HOW TO COMPLETE THIS TASK
Everything in the entries except the pictures should be copied exactly.

INFORMATION SUPPLIED
● ● ●
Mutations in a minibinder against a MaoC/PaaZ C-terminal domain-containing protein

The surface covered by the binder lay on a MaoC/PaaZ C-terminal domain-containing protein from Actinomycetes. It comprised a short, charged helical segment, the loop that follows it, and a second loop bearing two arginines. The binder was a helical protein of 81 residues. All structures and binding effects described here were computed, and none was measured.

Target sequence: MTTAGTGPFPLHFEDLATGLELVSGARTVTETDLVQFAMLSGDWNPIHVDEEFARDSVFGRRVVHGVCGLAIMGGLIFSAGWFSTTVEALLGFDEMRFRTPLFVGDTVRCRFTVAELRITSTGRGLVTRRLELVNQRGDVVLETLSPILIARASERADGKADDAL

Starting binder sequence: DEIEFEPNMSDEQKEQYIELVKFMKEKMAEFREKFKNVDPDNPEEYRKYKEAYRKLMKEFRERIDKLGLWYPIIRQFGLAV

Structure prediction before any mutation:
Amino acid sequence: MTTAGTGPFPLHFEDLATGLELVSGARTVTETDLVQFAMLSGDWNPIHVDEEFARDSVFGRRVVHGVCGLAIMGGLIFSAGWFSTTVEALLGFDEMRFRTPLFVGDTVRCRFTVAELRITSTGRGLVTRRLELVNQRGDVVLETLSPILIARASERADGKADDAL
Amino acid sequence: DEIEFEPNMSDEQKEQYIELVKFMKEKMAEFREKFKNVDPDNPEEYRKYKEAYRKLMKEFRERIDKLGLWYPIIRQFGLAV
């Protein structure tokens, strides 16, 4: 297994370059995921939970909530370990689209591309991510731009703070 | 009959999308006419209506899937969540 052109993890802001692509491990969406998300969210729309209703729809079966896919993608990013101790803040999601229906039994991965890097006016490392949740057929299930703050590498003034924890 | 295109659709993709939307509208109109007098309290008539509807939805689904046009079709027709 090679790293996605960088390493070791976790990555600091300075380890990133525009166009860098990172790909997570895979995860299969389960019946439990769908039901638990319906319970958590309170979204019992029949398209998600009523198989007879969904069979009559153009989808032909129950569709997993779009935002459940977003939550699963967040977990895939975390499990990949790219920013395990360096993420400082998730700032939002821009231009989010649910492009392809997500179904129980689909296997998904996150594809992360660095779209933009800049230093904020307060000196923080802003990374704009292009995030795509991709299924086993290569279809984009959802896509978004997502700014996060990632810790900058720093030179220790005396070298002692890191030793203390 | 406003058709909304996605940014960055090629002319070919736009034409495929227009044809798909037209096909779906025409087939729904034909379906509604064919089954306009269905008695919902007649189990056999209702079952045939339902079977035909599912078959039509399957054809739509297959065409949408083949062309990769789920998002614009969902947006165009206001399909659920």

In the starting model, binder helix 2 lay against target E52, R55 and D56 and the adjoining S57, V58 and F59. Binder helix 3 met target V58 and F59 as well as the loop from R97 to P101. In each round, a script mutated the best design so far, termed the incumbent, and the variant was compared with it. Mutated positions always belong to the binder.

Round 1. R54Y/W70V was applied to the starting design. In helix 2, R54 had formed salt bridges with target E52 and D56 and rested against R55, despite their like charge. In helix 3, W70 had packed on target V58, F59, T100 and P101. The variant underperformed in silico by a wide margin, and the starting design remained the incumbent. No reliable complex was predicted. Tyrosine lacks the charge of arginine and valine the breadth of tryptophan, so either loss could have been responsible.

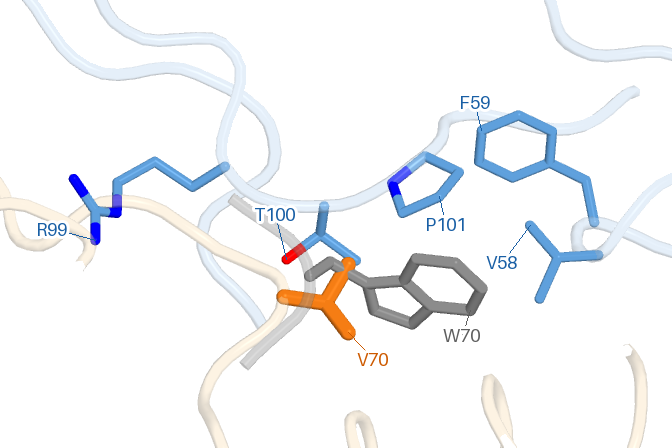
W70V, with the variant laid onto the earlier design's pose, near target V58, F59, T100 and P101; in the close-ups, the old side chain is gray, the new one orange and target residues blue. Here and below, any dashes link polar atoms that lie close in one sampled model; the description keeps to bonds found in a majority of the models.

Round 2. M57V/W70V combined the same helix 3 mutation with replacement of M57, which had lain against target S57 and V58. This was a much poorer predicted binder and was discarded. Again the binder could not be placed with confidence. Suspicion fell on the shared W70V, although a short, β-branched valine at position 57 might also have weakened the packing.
● ● ●
EXERCISE ANSWER
Mutations in a minibinder against a MaoC/PaaZ C-terminal domain-containing protein

The surface covered by the binder lay on a MaoC/PaaZ C-terminal domain-containing protein from Actinomycetes. It comprised a short, charged helical segment, the loop that follows it, and a second loop bearing two arginines. The binder was a helical protein of 81 residues. All structures and binding effects described here were computed, and none was measured.

Target sequence: MTTAGTGPFPLHFEDLATGLELVSGARTVTETDLVQFAMLSGDWNPIHVDEEFARDSVFGRRVVHGVCGLAIMGGLIFSAGWFSTTVEALLGFDEMRFRTPLFVGDTVRCRFTVAELRITSTGRGLVTRRLELVNQRGDVVLETLSPILIARASERADGKADDAL

Starting binder sequence: DEIEFEPNMSDEQKEQYIELVKFMKEKMAEFREKFKNVDPDNPEEYRKYKEAYRKLMKEFRERIDKLGLWYPIIRQFGLAV

Structure prediction before any mutation:
Amino acid sequence: MTTAGTGPFPLHFEDLATGLELVSGARTVTETDLVQFAMLSGDWNPIHVDEEFARDSVFGRRVVHGVCGLAIMGGLIFSAGWFSTTVEALLGFDEMRFRTPLFVGDTVRCRFTVAELRITSTGRGLVTRRLELVNQRGDVVLETLSPILIARASERADGKADDAL
Amino acid sequence: DEIEFEPNMSDEQKEQYIELVKFMKEKMAEFREKFKNVDPDNPEEYRKYKEAYRKLMKEFRERIDKLGLWYPIIRQFGLAV
């Protein structure tokens, strides 16, 4: 297994370059995921939970909530370990689209591309991510731009703070 | 009959999308006419209506899937969540 052109993890802001692509491990969406998300969210729309209703729809079966896919993608990013101790803040999601229906039994991965890097006016490392949740057929299930703050590498003034924890 | 295109659709993709939307509208109109007098309290008539509807939805689904046009079709027709 090679790293996605960088390493070791976790990555600091300075380890990133525009166009860098990172790909997570895979995860299969389960019946439990769908039901638990319906319970958590309170979204019992029949398209998600009523198989007879969904069979009559153009989808032909129950569709997993779009935002459940977003939550699963967040977990895939975390499990990949790219920013395990360096993420400082998730700032939002821009231009989010649910492009392809997500179904129980689909296997998904996150594809992360660095779209933009800049230093904020307060000196923080802003990374704009292009995030795509991709299924086993290569279809984009959802896509978004997502700014996060990632810790900058720093030179220790005396070298002692890191030793203390 | 406003058709909304996605940014960055090629002319070919736009034409495929227009044809798909037209096909779906025409087939729904034909379906509604064919089954306009269905008695919902007649189990056999209702079952045939339902079977035909599912078959039509399957054809739509297959065409949408083949062309990769789920998002614009969902947006165009206001399909659920």

In the starting model, binder helix 2 lay against target E52, R55 and D56 and the adjoining S57, V58 and F59. Binder helix 3 met target V58 and F59 as well as the loop from R97 to P101. In each round, a script mutated the best design so far, termed the incumbent, and the variant was compared with it. Mutated positions always belong to the binder.

Round 1. R54Y/W70V was applied to the starting design. In helix 2, R54 had formed salt bridges with target E52 and D56 and rested against R55, despite their like charge. In helix 3, W70 had packed on target V58, F59, T100 and P101. The variant underperformed in silico by a wide margin, and the starting design remained the incumbent. No reliable complex was predicted. Tyrosine lacks the charge of arginine and valine the breadth of tryptophan, so either loss could have been responsible.

W70V, with the variant laid onto the earlier design's pose, near target V58, F59, T100 and P101; in the close-ups, the old side chain is gray, the new one orange and target residues blue. Here and below, any dashes link polar atoms that lie close in one sampled model; the description keeps to bonds found in a majority of the models.

Round 2. M57V/W70V combined the same helix 3 mutation with replacement of M57, which had lain against target S57 and V58. This was a much poorer predicted binder and was discarded. Again the binder could not be placed with confidence. Suspicion fell on the shared W70V, although a short, β-branched valine at position 57 might also have weakened the packing.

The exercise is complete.